What needs to be done = Lines from the start of the data through the line containing "A model of the" must be given again exactly. Leave the others out.

--- Supplied material Enclosed Below ---

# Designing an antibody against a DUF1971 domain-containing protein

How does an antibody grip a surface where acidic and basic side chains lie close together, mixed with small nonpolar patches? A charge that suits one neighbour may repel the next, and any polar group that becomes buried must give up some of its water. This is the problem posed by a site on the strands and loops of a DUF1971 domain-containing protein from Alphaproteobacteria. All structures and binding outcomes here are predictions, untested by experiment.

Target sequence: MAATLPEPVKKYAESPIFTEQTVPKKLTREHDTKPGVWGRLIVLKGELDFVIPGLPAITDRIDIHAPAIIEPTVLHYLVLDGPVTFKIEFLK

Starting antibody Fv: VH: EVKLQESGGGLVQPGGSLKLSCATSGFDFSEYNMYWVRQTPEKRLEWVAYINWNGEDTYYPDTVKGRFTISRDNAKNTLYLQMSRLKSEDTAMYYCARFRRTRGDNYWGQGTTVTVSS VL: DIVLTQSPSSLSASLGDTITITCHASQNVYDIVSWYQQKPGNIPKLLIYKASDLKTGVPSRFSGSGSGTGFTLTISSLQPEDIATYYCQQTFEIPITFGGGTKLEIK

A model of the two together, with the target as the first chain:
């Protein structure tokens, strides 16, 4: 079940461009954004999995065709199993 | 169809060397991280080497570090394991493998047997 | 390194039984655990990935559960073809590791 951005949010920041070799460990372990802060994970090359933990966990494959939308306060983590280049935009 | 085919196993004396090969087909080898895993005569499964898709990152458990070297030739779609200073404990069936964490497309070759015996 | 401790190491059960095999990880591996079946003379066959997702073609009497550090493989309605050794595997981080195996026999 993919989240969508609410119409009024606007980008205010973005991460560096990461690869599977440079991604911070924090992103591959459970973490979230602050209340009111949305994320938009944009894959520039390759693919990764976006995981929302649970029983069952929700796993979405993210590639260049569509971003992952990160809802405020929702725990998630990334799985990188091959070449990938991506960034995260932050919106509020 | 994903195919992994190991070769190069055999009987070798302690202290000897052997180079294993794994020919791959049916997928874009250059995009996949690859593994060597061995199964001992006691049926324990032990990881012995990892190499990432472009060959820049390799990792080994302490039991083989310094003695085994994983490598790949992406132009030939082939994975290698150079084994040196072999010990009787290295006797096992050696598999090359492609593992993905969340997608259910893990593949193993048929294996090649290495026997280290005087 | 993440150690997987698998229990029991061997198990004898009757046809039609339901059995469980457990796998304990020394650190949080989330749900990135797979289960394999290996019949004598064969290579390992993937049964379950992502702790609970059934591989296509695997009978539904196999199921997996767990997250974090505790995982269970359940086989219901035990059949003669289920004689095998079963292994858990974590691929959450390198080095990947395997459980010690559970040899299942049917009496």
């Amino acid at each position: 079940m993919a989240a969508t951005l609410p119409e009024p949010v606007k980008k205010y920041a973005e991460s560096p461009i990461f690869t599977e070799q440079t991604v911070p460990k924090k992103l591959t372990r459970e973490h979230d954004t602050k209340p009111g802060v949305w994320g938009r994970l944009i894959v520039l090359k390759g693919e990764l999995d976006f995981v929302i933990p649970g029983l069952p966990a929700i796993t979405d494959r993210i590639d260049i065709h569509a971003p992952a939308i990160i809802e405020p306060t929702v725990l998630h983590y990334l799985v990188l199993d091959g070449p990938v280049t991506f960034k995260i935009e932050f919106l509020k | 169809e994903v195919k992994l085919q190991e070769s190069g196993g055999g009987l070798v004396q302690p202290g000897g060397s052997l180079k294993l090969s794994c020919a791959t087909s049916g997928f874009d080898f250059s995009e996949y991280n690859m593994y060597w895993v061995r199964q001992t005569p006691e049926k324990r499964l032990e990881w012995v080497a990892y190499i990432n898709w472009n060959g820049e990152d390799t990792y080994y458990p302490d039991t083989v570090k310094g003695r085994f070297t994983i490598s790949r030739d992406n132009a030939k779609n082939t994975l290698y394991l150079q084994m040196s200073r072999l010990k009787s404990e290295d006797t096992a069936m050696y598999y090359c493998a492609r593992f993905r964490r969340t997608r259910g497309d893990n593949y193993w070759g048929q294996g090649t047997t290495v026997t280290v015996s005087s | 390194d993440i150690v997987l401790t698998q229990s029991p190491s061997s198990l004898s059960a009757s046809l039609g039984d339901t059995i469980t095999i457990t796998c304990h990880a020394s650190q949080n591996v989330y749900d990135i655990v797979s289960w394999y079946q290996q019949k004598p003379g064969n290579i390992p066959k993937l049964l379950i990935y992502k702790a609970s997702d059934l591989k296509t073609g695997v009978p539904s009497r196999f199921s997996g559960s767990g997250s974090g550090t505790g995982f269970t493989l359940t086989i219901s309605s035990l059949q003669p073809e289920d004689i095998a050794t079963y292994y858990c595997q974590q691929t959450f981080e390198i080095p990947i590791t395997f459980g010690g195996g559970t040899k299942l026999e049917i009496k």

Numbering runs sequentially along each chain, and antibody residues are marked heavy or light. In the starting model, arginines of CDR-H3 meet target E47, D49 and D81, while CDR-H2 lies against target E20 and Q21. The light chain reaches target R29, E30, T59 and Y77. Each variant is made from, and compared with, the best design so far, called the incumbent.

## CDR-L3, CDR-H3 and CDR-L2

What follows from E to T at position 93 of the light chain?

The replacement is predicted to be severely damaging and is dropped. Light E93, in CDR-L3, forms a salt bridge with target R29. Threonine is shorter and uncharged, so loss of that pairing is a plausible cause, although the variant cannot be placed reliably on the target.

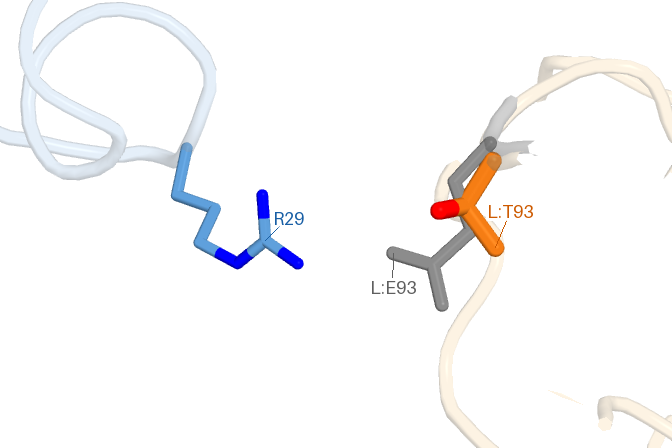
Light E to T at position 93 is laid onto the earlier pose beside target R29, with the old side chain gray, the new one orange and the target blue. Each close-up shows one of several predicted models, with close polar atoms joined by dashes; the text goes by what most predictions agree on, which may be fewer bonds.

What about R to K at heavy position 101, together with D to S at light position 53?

--- End of Enclosed Supplied material ---

Exercise answer =
# Designing an antibody against a DUF1971 domain-containing protein

How does an antibody grip a surface where acidic and basic side chains lie close together, mixed with small nonpolar patches? A charge that suits one neighbour may repel the next, and any polar group that becomes buried must give up some of its water. This is the problem posed by a site on the strands and loops of a DUF1971 domain-containing protein from Alphaproteobacteria. All structures and binding outcomes here are predictions, untested by experiment.

Target sequence: MAATLPEPVKKYAESPIFTEQTVPKKLTREHDTKPGVWGRLIVLKGELDFVIPGLPAITDRIDIHAPAIIEPTVLHYLVLDGPVTFKIEFLK

Starting antibody Fv: VH: EVKLQESGGGLVQPGGSLKLSCATSGFDFSEYNMYWVRQTPEKRLEWVAYINWNGEDTYYPDTVKGRFTISRDNAKNTLYLQMSRLKSEDTAMYYCARFRRTRGDNYWGQGTTVTVSS VL: DIVLTQSPSSLSASLGDTITITCHASQNVYDIVSWYQQKPGNIPKLLIYKASDLKTGVPSRFSGSGSGTGFTLTISSLQPEDIATYYCQQTFEIPITFGGGTKLEIK

A model of the two together, with the target as the first chain:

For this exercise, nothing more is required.